EXERCISE AIM ▸
Count how many lines in the following data hold the word "that". Your answer is the number and nothing else.

Dataset items:
──────────

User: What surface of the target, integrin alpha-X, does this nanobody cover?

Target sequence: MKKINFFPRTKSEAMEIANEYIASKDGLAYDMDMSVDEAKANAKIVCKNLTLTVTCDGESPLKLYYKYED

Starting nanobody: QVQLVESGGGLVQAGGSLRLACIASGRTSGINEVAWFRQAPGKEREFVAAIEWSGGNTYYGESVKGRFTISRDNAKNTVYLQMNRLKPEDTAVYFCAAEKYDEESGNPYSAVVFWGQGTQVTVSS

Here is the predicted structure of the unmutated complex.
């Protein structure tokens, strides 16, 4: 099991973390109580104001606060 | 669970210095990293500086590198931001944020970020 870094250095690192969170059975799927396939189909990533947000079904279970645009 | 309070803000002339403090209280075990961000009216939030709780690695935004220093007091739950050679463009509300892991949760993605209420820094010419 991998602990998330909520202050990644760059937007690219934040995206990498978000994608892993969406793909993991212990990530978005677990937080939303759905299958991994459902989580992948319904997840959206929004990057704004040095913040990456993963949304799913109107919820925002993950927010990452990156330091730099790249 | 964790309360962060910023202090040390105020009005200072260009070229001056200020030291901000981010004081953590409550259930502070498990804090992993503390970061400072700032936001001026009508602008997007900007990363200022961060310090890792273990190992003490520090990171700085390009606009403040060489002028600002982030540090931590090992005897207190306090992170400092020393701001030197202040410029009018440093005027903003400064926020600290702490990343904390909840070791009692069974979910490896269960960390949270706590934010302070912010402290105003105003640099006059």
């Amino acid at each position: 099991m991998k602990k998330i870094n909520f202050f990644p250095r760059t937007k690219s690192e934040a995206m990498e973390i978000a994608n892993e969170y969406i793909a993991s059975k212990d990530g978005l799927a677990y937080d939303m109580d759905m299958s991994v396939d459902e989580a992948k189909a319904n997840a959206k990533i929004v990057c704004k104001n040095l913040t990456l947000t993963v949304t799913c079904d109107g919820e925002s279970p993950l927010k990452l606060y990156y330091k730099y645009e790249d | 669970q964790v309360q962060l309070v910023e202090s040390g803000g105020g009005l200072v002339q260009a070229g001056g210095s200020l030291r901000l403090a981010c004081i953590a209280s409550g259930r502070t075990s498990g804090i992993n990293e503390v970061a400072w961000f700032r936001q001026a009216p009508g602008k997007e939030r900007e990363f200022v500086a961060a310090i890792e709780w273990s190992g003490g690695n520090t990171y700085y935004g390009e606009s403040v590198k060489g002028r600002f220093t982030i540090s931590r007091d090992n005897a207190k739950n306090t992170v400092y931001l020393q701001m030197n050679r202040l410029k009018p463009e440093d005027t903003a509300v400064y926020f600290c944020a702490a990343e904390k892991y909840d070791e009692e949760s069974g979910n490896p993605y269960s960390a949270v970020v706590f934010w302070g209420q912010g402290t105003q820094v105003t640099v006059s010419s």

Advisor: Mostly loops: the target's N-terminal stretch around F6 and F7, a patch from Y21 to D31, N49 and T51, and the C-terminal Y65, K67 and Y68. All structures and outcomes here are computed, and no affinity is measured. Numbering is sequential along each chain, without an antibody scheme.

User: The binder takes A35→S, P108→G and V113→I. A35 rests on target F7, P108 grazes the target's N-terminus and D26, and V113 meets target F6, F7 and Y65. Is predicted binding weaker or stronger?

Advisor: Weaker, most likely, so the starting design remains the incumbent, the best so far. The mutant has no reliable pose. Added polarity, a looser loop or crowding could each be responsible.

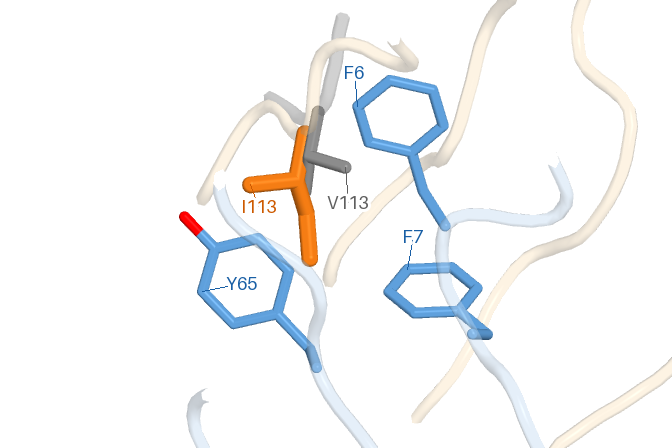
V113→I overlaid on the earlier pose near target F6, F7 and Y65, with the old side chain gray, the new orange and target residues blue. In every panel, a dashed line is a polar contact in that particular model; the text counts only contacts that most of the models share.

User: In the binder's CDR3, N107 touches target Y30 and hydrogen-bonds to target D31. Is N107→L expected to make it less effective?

──────────

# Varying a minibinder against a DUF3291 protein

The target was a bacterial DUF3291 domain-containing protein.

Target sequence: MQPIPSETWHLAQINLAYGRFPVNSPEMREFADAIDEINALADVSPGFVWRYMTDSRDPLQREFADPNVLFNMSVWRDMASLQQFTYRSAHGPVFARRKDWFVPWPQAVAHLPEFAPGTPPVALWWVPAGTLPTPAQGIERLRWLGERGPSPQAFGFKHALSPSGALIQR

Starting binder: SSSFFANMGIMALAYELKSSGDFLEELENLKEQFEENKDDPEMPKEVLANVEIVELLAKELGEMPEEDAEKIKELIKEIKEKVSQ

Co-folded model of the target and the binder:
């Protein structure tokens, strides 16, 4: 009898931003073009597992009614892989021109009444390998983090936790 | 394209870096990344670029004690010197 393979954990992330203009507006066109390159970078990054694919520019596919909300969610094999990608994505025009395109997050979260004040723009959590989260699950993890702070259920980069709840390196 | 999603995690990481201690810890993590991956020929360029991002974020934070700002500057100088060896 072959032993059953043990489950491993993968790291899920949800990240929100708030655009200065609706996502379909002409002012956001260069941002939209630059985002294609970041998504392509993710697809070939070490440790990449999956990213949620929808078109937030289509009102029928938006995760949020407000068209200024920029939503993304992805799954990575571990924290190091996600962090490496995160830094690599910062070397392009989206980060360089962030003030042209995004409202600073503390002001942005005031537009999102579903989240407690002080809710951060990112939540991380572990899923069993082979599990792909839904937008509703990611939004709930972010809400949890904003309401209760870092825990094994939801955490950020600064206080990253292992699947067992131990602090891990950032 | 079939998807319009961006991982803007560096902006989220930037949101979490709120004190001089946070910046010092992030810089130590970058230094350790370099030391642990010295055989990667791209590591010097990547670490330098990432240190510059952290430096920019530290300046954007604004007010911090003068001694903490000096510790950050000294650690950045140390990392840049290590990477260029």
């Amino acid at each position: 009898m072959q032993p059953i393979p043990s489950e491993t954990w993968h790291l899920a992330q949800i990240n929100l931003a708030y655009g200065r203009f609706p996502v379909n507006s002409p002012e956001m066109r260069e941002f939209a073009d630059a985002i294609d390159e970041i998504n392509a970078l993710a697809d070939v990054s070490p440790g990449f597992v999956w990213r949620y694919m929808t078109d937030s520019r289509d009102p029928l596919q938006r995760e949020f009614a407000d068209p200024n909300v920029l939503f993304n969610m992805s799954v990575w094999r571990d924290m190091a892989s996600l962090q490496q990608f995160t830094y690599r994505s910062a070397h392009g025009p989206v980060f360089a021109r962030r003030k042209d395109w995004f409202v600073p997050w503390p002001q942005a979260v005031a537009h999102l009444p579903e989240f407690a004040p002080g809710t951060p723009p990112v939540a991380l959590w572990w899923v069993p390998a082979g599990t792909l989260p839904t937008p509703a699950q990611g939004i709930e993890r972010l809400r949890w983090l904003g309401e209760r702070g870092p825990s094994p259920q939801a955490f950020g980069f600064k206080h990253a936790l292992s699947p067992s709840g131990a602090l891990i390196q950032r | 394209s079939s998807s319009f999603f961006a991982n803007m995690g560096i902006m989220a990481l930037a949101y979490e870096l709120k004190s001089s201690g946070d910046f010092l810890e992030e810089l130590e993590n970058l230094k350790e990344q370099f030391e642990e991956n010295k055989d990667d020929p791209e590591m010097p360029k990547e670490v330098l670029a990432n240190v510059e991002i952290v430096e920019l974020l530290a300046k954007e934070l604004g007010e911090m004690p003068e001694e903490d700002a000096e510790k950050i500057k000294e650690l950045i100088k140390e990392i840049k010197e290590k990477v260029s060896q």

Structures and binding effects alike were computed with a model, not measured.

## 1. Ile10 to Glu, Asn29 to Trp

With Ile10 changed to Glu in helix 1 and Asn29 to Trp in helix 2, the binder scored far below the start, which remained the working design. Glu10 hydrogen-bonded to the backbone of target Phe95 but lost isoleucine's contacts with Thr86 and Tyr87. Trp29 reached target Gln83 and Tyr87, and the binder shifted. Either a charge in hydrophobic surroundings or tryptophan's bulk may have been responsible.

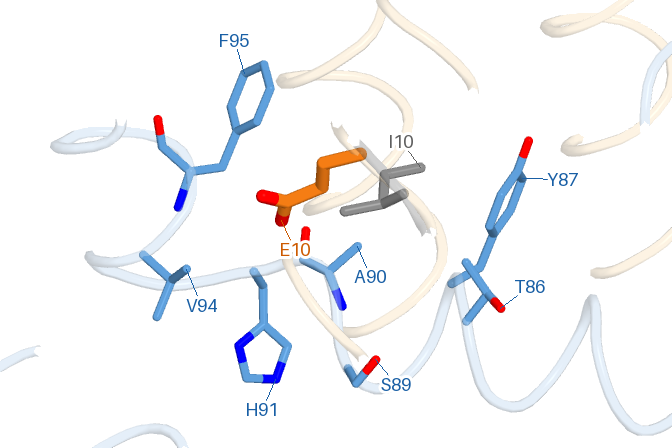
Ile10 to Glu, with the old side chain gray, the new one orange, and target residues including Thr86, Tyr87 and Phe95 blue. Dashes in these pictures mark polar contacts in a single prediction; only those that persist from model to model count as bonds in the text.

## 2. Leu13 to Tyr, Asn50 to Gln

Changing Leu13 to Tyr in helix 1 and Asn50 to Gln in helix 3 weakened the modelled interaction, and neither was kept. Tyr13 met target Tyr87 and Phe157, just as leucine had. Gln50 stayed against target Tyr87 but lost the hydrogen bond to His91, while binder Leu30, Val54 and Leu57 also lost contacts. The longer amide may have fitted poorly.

──────────

ANSWER TO THIS PROBLEM ▸
2